**ACTION ITEM:** Can you restate the lines of the entries below, word for word, from the first one through the line that includes "Here is the"?

:: RECORDS SHOWN

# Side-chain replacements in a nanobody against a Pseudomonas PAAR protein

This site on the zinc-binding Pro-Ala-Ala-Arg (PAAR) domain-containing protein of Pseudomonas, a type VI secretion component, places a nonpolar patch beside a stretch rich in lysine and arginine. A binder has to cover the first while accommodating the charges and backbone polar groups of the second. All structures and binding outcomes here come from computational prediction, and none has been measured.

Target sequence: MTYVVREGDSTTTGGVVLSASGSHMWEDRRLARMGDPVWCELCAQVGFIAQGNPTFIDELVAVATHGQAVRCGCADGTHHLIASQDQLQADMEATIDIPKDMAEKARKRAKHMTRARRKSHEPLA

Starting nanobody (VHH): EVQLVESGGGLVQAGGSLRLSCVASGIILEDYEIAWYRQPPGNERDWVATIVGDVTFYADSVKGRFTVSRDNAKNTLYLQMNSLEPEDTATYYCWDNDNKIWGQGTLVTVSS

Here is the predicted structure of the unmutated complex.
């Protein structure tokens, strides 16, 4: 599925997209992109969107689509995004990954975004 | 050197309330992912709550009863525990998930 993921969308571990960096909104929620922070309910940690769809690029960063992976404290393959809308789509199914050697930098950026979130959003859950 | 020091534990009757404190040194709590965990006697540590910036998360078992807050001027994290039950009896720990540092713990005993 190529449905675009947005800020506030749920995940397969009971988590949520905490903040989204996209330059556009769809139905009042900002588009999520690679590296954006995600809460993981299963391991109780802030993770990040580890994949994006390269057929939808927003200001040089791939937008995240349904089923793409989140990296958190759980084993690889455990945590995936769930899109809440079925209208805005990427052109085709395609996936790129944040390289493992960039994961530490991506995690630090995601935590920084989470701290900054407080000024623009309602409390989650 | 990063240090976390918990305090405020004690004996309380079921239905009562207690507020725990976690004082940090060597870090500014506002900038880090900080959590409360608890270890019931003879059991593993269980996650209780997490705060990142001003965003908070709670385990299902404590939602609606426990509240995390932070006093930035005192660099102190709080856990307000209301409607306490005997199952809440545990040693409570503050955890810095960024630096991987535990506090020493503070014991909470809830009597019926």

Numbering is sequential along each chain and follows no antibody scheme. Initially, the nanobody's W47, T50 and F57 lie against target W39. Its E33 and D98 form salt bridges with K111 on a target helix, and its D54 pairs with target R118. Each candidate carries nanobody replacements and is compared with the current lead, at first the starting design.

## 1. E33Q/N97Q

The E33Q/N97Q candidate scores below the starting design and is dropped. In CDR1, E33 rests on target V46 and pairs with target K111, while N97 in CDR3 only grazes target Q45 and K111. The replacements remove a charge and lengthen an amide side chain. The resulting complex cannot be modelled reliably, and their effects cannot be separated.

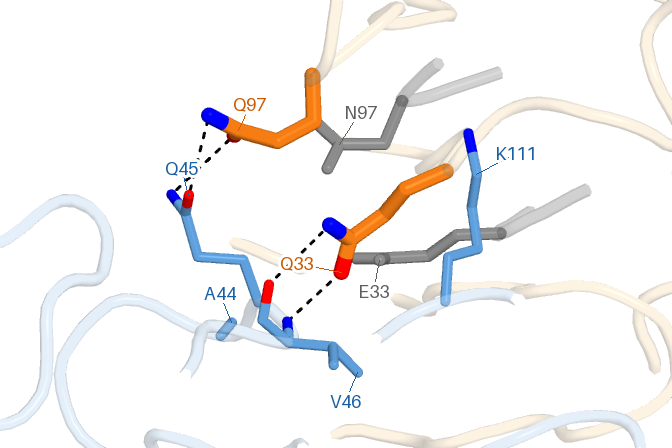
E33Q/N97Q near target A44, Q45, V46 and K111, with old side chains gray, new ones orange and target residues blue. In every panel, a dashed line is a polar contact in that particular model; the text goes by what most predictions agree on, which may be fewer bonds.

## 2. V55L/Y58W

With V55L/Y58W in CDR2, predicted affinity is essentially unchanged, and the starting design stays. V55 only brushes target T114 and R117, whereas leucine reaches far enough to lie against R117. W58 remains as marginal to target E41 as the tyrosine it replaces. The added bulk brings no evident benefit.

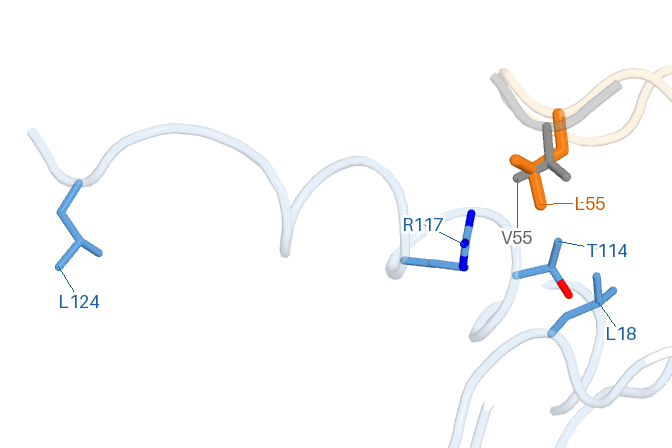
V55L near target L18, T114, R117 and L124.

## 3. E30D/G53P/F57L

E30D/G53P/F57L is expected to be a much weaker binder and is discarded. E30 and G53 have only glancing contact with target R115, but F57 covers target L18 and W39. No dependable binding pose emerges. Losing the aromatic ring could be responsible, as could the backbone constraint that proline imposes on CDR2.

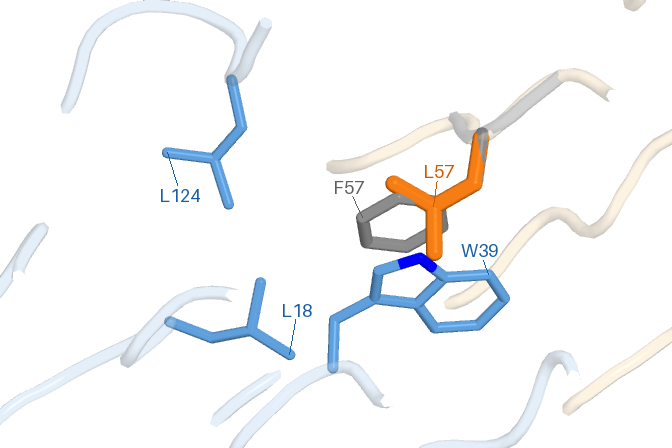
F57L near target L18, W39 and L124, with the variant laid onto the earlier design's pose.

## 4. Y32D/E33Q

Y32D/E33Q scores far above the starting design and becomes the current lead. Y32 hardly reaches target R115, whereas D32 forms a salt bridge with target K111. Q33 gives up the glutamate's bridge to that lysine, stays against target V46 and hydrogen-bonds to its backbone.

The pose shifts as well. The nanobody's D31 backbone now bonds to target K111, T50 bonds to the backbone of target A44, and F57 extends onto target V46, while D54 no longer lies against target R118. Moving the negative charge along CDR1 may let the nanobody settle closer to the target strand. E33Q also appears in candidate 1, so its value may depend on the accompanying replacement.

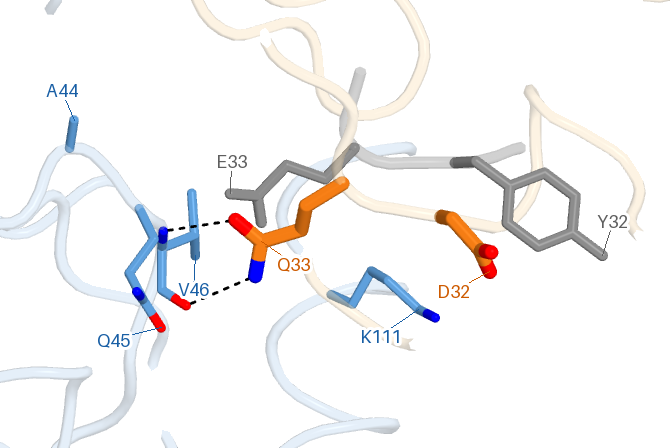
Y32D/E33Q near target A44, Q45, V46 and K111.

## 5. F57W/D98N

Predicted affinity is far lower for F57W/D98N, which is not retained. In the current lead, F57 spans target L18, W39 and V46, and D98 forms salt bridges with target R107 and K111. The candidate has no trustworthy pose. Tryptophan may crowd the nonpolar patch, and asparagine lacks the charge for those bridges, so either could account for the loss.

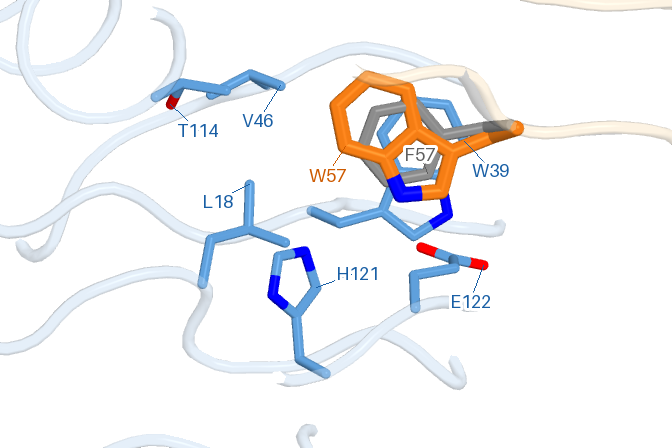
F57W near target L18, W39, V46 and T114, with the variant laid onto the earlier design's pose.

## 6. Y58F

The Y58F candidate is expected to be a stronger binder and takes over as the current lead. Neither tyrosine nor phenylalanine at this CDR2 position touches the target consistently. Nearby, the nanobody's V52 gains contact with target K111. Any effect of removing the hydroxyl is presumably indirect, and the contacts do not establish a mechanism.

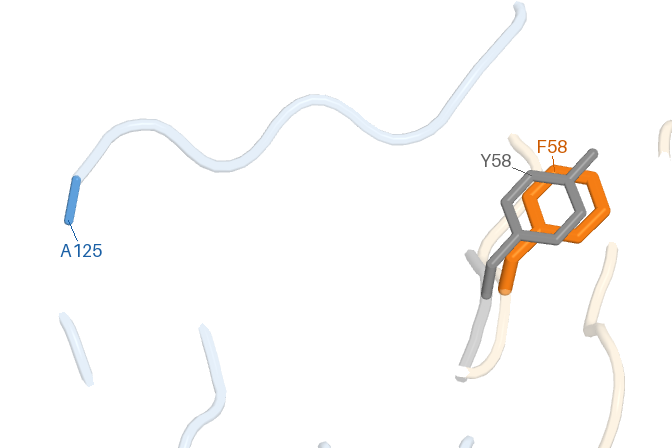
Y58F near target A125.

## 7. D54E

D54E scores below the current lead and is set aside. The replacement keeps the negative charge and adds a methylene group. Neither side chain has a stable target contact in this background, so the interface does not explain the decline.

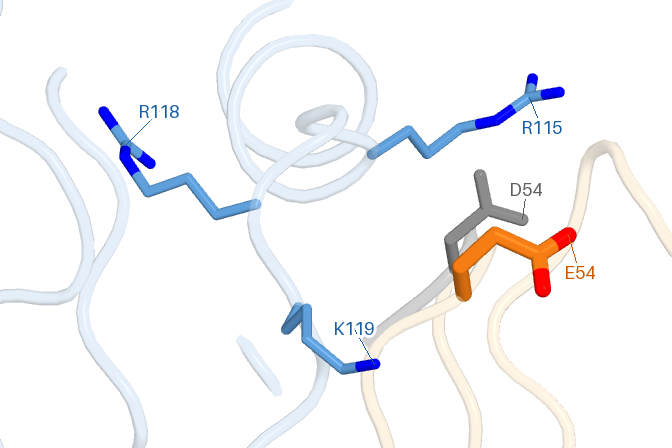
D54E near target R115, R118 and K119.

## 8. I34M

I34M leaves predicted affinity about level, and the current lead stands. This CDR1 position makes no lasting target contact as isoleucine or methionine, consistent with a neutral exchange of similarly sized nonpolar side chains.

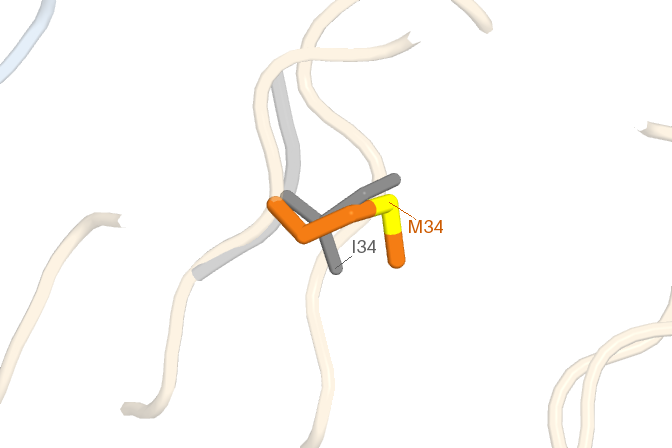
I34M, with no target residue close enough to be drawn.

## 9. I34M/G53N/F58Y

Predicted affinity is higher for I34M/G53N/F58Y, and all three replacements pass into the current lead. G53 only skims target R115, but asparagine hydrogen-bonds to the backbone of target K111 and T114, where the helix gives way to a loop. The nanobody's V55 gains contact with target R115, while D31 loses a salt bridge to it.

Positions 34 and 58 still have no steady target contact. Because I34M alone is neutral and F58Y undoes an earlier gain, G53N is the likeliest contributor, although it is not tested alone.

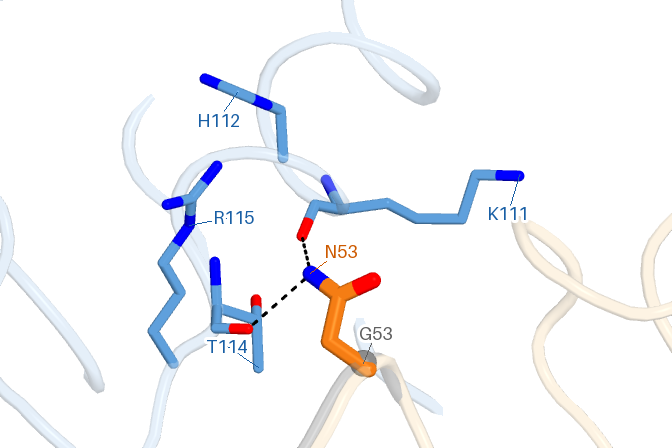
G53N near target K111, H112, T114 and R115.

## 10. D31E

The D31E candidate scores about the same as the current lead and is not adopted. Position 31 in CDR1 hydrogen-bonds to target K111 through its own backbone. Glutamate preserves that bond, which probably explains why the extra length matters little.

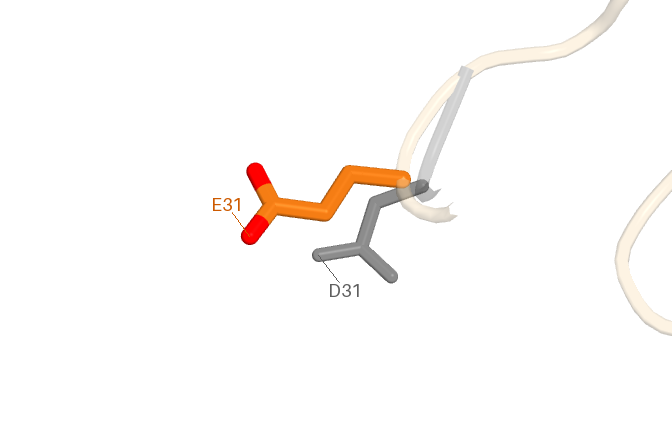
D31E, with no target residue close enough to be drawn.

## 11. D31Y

::::

**TASK SOLUTION:**
# Side-chain replacements in a nanobody against a Pseudomonas PAAR protein

This site on the zinc-binding Pro-Ala-Ala-Arg (PAAR) domain-containing protein of Pseudomonas, a type VI secretion component, places a nonpolar patch beside a stretch rich in lysine and arginine. A binder has to cover the first while accommodating the charges and backbone polar groups of the second. All structures and binding outcomes here come from computational prediction, and none has been measured.

Target sequence: MTYVVREGDSTTTGGVVLSASGSHMWEDRRLARMGDPVWCELCAQVGFIAQGNPTFIDELVAVATHGQAVRCGCADGTHHLIASQDQLQADMEATIDIPKDMAEKARKRAKHMTRARRKSHEPLA

Starting nanobody (VHH): EVQLVESGGGLVQAGGSLRLSCVASGIILEDYEIAWYRQPPGNERDWVATIVGDVTFYADSVKGRFTVSRDNAKNTLYLQMNSLEPEDTATYYCWDNDNKIWGQGTLVTVSS

Here is the predicted structure of the unmutated complex.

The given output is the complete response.